The question to ask them at this point is, if it exists, then where is it? Because as shown above it doesn’t exist in ANY of the default RHEL9 repositories.
One more thing to add, I’ll give a small example below to show the difference. You’ll have noticed in my previous post I used the --showduplicates parameter, to see if RHEL9 showed multiple proj packages of which it doesn’t. Now, if I repeat that for say nano:
root@rhel9:~# dnf list nano --showduplicates
Updating Subscription Management repositories.
Last metadata expiration check: 0:00:15 ago on Thu 11 Dec 2025 10:56:43 AM CET.
Installed Packages
nano.x86_64 5.6.1-7.el9 @rhel-9-for-x86_64-baseos-rpms
Available Packages
nano.x86_64 5.6.1-5.el9 rhel-9-for-x86_64-baseos-rpms
nano.x86_64 5.6.1-6.el9 rhel-9-for-x86_64-baseos-rpms
nano.x86_64 5.6.1-7.el9 rhel-9-for-x86_64-baseos-rpms
as you can see, we can choose a previous version. Had a previous version of proj been available in RHEL9, we’d have been able to install it, be it the version from 9.0, 9.1, 9.2 or whatever. Unfortunately that is not the case, so if proj does exist as an older version then the question is in which repository? Because it doesn’t appear in the main repositories for the distribution.

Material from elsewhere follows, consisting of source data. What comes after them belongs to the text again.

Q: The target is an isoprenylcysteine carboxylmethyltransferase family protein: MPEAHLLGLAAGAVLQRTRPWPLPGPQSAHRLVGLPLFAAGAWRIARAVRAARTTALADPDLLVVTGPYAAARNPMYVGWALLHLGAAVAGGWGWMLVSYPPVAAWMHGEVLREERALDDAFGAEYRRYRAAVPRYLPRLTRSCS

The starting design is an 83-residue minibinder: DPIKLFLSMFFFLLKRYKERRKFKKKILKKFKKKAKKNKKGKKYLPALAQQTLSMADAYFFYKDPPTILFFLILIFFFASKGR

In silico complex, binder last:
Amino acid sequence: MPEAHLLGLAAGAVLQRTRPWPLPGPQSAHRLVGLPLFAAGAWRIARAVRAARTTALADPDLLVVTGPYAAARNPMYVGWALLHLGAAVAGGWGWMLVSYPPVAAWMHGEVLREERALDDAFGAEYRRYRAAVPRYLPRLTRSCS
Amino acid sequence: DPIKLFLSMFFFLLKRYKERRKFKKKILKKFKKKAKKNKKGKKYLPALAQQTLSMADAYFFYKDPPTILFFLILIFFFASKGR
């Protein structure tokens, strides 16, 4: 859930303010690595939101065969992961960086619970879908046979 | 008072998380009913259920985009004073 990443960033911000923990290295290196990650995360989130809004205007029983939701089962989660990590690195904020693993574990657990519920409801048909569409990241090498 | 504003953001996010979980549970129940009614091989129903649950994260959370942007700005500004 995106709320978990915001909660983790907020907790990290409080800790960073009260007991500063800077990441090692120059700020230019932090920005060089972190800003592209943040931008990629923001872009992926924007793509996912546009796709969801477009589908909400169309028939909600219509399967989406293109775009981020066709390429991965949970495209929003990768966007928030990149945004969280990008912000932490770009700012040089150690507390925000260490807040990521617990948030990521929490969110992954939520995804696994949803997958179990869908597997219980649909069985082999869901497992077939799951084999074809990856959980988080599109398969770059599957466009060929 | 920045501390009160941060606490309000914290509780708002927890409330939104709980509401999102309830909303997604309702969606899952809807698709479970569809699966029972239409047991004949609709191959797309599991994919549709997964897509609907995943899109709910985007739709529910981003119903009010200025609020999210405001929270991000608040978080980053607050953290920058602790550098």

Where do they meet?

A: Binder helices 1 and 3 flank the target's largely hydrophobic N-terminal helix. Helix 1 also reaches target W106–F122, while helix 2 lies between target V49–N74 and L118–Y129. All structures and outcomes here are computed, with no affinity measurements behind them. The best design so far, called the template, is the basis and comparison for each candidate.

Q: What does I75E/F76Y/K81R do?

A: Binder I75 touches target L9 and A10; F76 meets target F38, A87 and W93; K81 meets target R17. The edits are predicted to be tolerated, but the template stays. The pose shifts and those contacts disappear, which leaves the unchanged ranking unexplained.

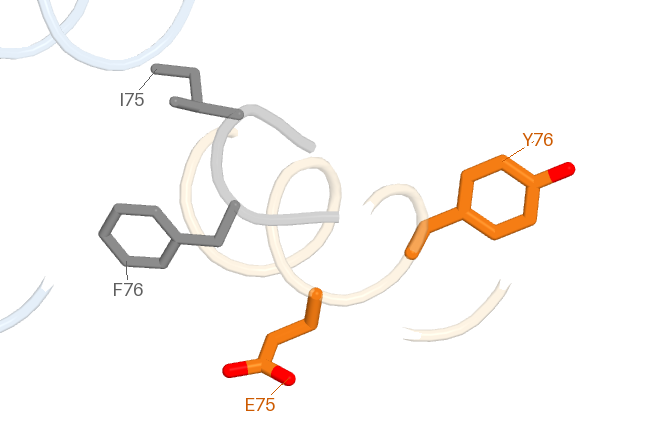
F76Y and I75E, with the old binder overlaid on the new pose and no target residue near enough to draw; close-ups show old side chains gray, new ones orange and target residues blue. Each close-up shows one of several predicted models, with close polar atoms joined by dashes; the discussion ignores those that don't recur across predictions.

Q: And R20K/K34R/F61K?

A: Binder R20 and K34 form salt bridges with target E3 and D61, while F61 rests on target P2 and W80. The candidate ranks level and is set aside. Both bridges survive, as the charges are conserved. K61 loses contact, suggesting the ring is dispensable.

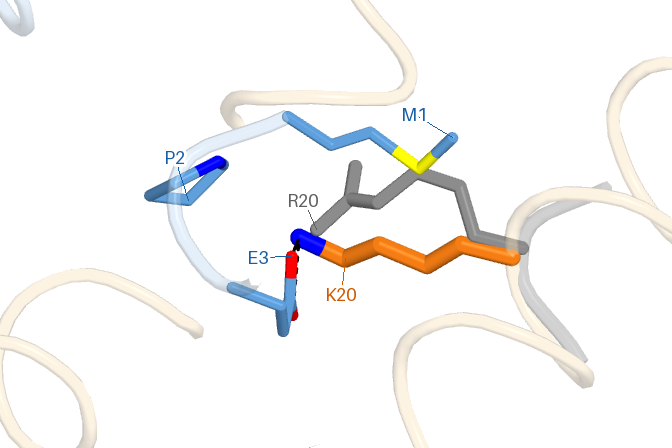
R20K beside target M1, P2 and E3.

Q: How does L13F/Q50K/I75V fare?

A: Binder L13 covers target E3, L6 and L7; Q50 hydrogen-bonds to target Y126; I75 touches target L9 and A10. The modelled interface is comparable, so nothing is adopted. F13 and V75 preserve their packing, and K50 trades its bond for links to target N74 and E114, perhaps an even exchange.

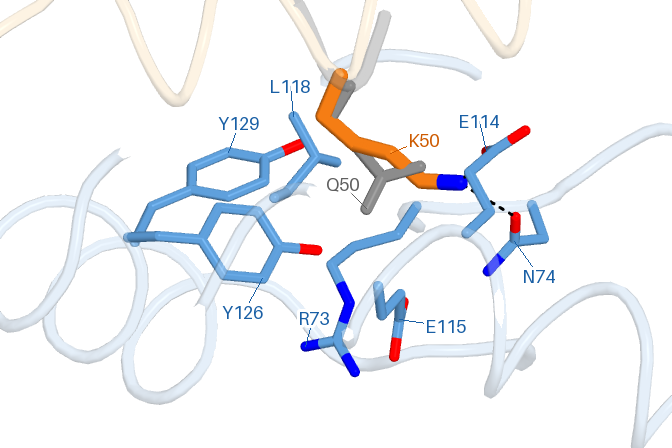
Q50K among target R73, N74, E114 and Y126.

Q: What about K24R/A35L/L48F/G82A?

Now, let’s repeat the same nano example on Rocky9.
root@rocky9:~# dnf list --showduplicates nano
Last metadata expiration check: 0:02:12 ago on Thu 11 Dec 2025 10:55:32 AM CET.
Installed Packages
nano.x86_64 5.6.1-7.el9 @baseos
Available Packages
nano.x86_64 5.6.1-7.el9 baseos
as you can see here, it’s only showing the latest. And there is a big reason for this. With Rocky, only the latest release is supported, so you will only see packages available in the current version. Therefore, the --showduplicates command will not help if older packages are available. Rocky only supports the latest release. This means, once a new release is available, like 9.7 then this is the only one supported. Sure, you can stay on Rocky 9.0 or whatever if you want, but then any packages you install later will become a mix of 9.0 and 9.7 packages which would also be an unsupported scenario.
Rocky doesn’t support version pinning either, so if that is something you need then your real option is to pay and use RHEL9 instead. But irrespective of this, if someone is making an rpm for a Linux distribution, then they should be ensuring that they keep it up-to-date and provide new versions that utilise the newer packages when a system is updated. They cannot lock it to an old package version, or expect people to downgrade packages just to use their rpm.